## What to do
Write out exactly, and only, the lines below from the line with "Engineer: What does Tyr27Trp do alone?" through the line with "Engineer: And Phe23Trp"; pictures do not belong in the copy.

Segment Open

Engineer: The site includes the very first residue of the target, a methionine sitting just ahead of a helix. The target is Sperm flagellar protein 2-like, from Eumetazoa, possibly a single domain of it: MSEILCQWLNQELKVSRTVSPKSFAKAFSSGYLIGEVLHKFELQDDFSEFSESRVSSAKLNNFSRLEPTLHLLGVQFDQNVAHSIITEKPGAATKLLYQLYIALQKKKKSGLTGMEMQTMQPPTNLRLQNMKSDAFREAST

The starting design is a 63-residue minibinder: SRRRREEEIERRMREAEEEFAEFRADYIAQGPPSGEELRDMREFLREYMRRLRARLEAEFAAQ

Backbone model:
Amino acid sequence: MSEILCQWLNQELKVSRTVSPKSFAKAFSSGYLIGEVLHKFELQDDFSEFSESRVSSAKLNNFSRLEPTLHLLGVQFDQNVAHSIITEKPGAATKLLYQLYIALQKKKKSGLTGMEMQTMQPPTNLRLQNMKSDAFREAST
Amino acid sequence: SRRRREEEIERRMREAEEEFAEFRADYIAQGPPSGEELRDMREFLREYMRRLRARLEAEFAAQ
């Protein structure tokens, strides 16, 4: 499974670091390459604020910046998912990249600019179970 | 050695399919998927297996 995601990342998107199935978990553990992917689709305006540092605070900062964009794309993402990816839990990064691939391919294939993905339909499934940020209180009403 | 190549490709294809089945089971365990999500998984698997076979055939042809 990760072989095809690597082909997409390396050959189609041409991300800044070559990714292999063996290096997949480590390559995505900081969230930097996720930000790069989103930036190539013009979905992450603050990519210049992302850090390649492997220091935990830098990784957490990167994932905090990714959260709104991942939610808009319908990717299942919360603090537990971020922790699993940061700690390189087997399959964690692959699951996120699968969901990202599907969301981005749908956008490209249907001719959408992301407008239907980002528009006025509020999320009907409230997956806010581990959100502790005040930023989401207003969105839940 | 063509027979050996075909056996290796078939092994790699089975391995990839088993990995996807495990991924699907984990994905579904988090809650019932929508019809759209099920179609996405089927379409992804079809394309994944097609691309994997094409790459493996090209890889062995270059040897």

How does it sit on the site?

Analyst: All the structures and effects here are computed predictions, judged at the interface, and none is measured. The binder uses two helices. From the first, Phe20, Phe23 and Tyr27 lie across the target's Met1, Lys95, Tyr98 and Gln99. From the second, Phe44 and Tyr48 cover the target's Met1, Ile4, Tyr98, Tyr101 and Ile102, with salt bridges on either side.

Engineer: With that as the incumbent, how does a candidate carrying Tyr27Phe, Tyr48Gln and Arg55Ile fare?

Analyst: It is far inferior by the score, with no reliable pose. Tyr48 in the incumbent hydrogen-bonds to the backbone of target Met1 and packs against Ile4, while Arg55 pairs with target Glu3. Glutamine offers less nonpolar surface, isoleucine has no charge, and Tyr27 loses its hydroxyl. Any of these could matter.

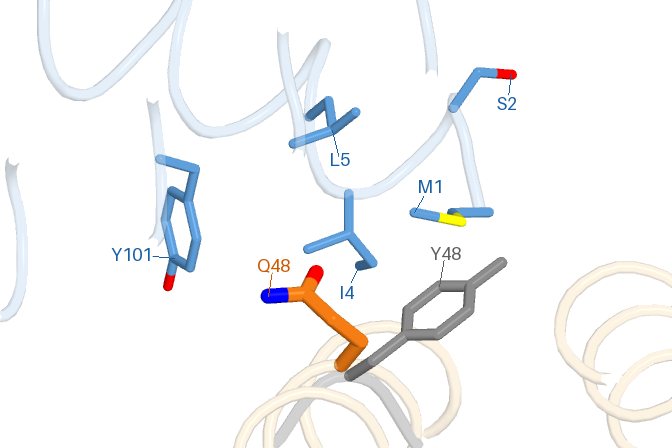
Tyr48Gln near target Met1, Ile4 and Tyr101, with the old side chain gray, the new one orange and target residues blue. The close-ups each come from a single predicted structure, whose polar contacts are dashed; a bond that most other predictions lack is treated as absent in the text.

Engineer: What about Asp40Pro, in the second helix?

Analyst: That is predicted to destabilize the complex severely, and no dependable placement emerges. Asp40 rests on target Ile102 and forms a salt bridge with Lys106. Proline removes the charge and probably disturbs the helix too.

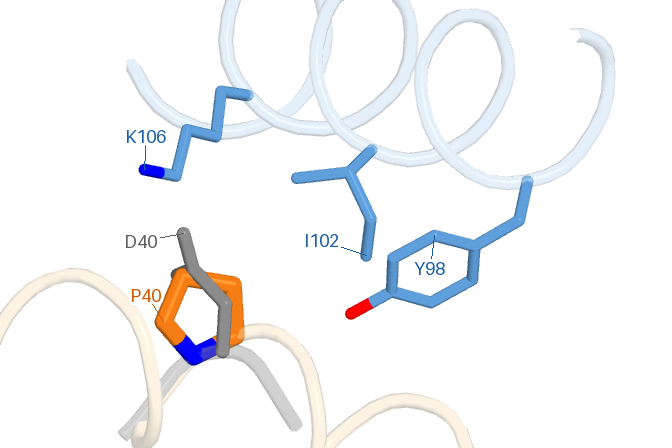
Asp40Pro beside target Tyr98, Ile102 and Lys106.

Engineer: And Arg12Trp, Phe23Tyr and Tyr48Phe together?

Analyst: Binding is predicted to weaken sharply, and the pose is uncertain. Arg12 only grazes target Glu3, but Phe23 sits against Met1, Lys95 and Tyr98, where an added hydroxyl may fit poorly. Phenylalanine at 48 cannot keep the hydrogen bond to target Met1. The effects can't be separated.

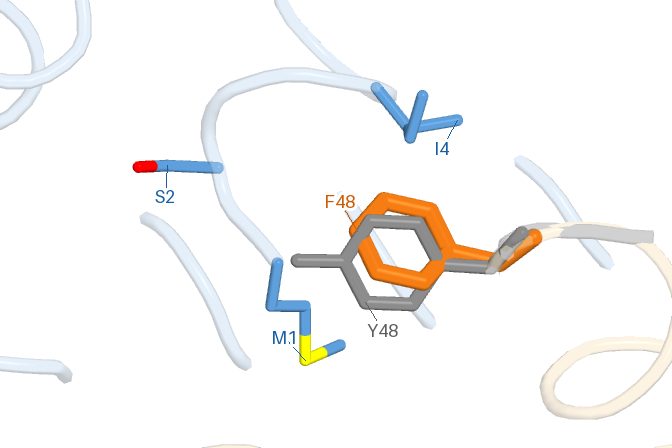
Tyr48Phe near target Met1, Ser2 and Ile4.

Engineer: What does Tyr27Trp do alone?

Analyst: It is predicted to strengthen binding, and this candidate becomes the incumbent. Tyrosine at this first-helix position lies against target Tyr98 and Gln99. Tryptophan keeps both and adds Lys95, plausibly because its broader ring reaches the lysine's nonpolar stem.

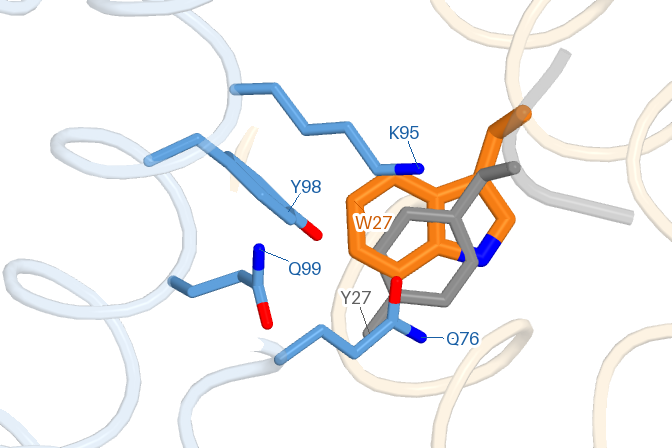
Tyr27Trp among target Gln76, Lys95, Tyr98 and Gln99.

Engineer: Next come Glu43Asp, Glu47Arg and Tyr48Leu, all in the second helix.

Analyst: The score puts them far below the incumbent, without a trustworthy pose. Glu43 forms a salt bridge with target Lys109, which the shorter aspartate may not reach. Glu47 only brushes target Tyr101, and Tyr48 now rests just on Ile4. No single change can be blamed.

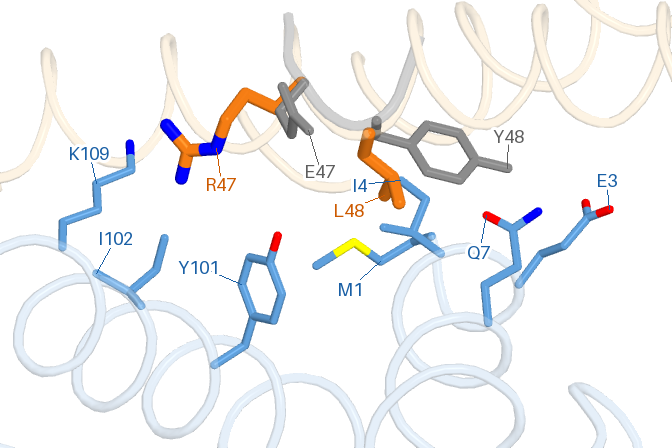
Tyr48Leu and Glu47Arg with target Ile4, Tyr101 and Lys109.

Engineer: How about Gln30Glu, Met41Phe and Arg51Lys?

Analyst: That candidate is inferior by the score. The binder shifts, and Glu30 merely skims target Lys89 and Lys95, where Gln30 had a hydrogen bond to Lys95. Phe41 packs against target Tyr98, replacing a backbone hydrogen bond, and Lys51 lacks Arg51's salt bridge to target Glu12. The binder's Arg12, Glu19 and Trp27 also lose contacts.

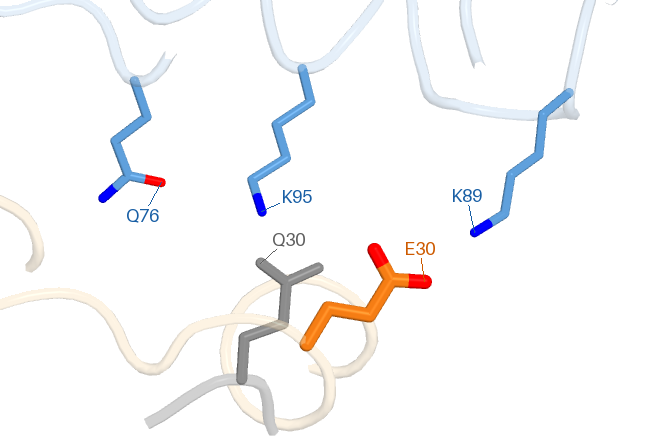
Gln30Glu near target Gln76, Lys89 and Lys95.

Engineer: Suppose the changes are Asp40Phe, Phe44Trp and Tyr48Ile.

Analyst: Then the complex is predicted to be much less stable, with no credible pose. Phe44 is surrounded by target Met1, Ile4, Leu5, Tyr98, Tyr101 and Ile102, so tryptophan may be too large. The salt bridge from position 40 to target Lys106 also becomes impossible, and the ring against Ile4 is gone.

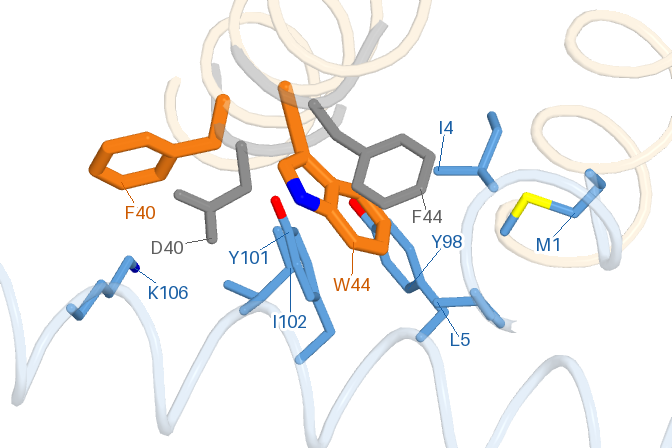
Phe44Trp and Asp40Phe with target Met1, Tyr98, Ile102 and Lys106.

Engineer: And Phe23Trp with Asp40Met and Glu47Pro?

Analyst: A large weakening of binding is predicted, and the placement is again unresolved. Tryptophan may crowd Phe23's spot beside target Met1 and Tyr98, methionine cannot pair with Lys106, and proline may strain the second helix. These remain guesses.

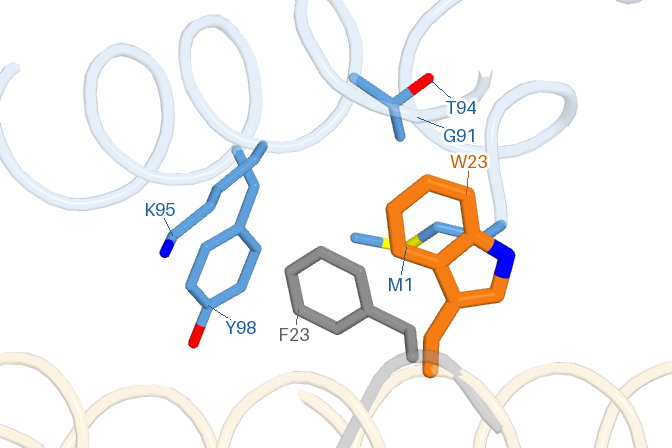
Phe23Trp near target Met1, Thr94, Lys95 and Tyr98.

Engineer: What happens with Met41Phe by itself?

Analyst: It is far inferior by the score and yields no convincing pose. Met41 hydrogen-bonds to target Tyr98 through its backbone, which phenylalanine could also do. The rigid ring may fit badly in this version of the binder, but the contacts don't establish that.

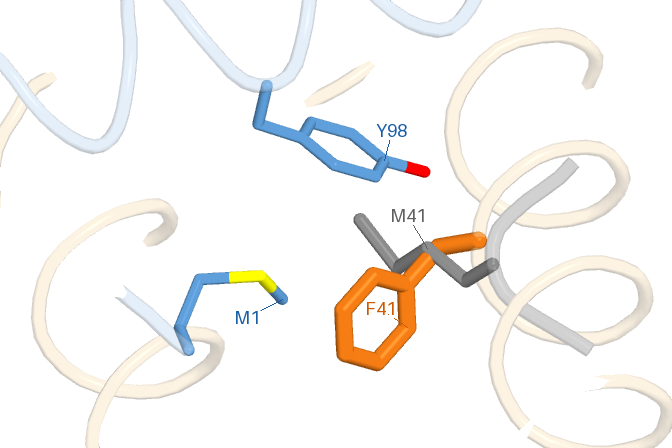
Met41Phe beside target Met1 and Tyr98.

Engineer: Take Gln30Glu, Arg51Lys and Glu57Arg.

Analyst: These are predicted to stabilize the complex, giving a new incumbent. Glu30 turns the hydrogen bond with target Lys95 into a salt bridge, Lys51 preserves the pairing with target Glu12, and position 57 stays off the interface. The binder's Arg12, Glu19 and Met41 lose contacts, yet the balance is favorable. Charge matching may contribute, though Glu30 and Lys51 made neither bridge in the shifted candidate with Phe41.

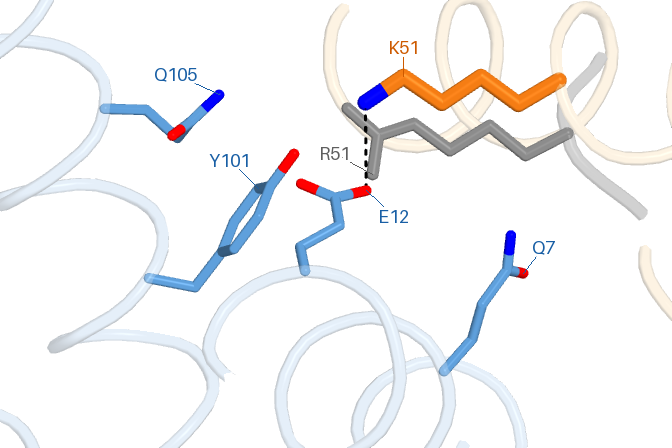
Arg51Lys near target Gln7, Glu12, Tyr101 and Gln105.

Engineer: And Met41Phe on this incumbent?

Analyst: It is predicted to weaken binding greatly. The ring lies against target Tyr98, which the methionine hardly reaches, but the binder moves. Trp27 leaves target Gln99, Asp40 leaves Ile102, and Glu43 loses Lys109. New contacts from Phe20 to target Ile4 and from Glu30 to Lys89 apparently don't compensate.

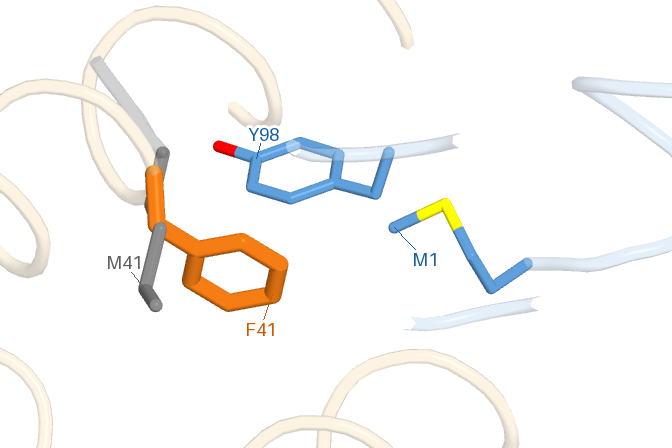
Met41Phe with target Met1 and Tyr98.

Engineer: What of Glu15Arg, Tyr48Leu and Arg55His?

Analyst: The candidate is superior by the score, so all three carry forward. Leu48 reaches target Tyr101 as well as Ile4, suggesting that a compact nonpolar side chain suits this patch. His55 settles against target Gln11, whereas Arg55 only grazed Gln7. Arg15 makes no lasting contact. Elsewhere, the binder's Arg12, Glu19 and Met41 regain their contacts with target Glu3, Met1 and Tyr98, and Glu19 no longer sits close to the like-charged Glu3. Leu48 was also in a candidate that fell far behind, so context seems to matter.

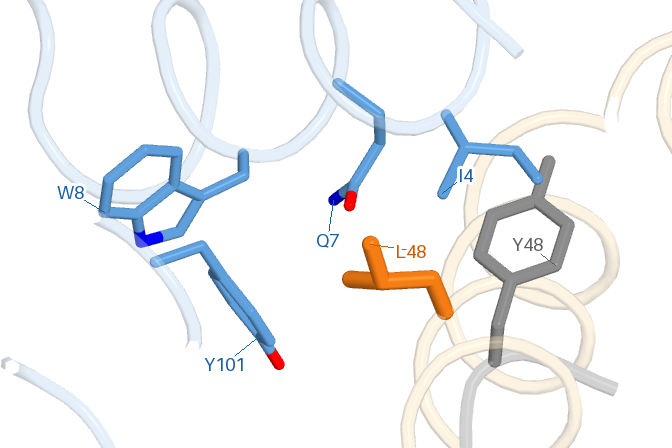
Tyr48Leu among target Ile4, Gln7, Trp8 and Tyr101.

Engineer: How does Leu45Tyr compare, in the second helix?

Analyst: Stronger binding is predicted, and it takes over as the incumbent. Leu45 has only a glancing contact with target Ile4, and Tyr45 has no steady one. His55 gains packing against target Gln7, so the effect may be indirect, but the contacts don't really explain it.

Segment Closed

## Output for this task
Engineer: What does Tyr27Trp do alone?

Analyst: It is predicted to strengthen binding, and this candidate becomes the incumbent. Tyrosine at this first-helix position lies against target Tyr98 and Gln99. Tryptophan keeps both and adds Lys95, plausibly because its broader ring reaches the lysine's nonpolar stem.

Tyr27Trp among target Gln76, Lys95, Tyr98 and Gln99.

Engineer: Next come Glu43Asp, Glu47Arg and Tyr48Leu, all in the second helix.

Analyst: The score puts them far below the incumbent, without a trustworthy pose. Glu43 forms a salt bridge with target Lys109, which the shorter aspartate may not reach. Glu47 only brushes target Tyr101, and Tyr48 now rests just on Ile4. No single change can be blamed.

Tyr48Leu and Glu47Arg with target Ile4, Tyr101 and Lys109.

Engineer: How about Gln30Glu, Met41Phe and Arg51Lys?

Analyst: That candidate is inferior by the score. The binder shifts, and Glu30 merely skims target Lys89 and Lys95, where Gln30 had a hydrogen bond to Lys95. Phe41 packs against target Tyr98, replacing a backbone hydrogen bond, and Lys51 lacks Arg51's salt bridge to target Glu12. The binder's Arg12, Glu19 and Trp27 also lose contacts.

Gln30Glu near target Gln76, Lys89 and Lys95.

Engineer: Suppose the changes are Asp40Phe, Phe44Trp and Tyr48Ile.

Analyst: Then the complex is predicted to be much less stable, with no credible pose. Phe44 is surrounded by target Met1, Ile4, Leu5, Tyr98, Tyr101 and Ile102, so tryptophan may be too large. The salt bridge from position 40 to target Lys106 also becomes impossible, and the ring against Ile4 is gone.

Phe44Trp and Asp40Phe with target Met1, Tyr98, Ile102 and Lys106.

Engineer: And Phe23Trp with Asp40Met and Glu47Pro?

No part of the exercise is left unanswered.